Work to complete →
Go line by line through the records and tally those that include "predicted". Respond with the tally only.

Excerpted records →

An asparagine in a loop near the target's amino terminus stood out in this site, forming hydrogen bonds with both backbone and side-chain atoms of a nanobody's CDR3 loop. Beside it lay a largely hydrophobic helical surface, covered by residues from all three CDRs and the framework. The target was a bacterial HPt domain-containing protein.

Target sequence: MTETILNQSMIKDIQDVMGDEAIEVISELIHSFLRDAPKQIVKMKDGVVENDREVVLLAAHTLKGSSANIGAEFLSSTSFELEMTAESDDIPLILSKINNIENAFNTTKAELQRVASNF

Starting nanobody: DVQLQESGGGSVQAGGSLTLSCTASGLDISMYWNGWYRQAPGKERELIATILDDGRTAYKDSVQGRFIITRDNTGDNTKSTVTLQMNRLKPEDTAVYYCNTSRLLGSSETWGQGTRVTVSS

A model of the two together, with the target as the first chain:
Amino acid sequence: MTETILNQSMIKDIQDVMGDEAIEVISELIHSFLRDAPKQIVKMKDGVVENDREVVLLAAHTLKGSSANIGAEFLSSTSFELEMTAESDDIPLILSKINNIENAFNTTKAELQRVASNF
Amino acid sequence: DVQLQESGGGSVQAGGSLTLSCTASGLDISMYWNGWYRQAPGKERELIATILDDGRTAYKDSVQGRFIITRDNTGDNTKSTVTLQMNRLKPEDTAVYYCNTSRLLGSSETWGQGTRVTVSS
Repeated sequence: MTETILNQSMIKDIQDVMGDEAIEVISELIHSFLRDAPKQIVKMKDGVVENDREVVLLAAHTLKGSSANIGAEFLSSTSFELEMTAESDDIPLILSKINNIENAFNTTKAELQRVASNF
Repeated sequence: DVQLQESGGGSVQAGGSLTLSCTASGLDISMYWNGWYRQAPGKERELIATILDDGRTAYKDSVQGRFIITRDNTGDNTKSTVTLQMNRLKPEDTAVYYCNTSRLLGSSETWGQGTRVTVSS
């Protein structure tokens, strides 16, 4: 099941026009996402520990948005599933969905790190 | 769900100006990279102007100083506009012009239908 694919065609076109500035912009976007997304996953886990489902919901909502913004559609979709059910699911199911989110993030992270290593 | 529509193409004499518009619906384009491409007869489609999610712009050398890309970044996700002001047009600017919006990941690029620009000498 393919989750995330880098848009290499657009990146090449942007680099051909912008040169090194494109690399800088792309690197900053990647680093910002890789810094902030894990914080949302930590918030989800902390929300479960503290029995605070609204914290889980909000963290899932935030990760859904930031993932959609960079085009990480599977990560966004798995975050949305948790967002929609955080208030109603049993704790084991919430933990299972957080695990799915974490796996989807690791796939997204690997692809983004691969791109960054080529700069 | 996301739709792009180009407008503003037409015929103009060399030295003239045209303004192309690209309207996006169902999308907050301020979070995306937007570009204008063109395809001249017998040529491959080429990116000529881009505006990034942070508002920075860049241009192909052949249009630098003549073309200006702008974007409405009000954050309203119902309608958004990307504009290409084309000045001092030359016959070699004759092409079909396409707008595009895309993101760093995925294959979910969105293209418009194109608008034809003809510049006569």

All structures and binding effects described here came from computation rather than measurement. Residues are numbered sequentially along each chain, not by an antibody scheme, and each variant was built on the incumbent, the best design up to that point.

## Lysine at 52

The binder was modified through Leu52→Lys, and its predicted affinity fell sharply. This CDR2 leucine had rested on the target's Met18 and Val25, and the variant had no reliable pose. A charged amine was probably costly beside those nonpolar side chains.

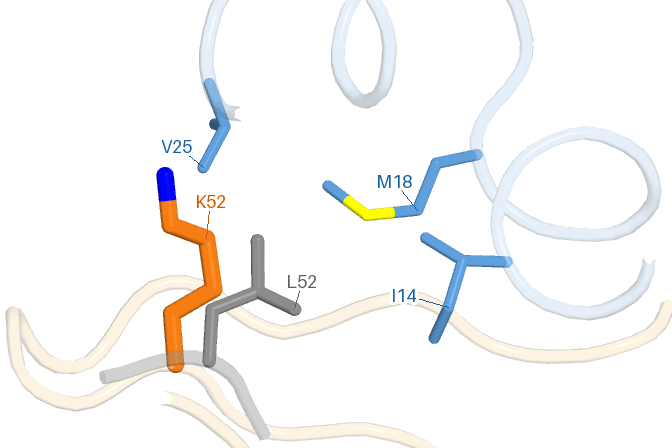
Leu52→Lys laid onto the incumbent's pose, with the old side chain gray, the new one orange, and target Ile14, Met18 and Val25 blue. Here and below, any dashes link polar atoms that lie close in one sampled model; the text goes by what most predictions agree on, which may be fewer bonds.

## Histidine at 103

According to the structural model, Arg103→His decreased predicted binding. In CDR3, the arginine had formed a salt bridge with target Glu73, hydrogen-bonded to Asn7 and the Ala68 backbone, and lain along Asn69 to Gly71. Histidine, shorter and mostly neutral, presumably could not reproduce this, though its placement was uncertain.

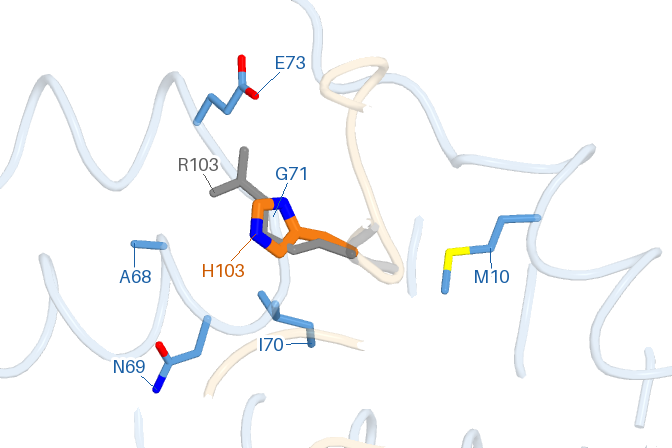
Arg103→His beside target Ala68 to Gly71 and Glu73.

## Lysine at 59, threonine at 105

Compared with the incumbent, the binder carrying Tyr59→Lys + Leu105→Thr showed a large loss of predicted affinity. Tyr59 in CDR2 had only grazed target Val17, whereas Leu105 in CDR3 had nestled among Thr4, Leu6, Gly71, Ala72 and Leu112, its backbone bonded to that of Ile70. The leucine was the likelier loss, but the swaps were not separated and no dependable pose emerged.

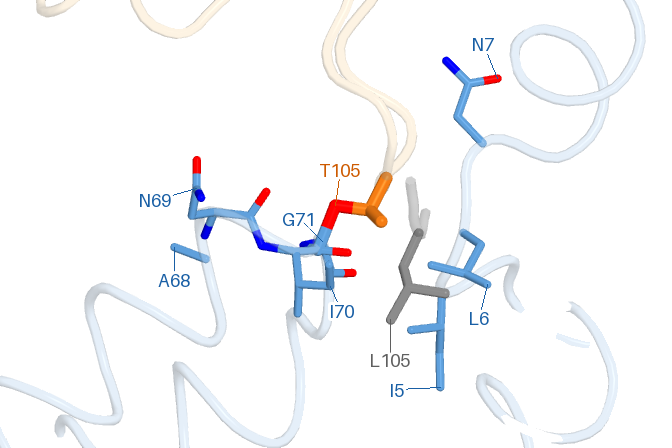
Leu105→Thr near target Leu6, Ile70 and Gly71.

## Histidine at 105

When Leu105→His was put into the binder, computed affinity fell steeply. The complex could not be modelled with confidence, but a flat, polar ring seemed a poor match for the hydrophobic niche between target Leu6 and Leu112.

Reply →
3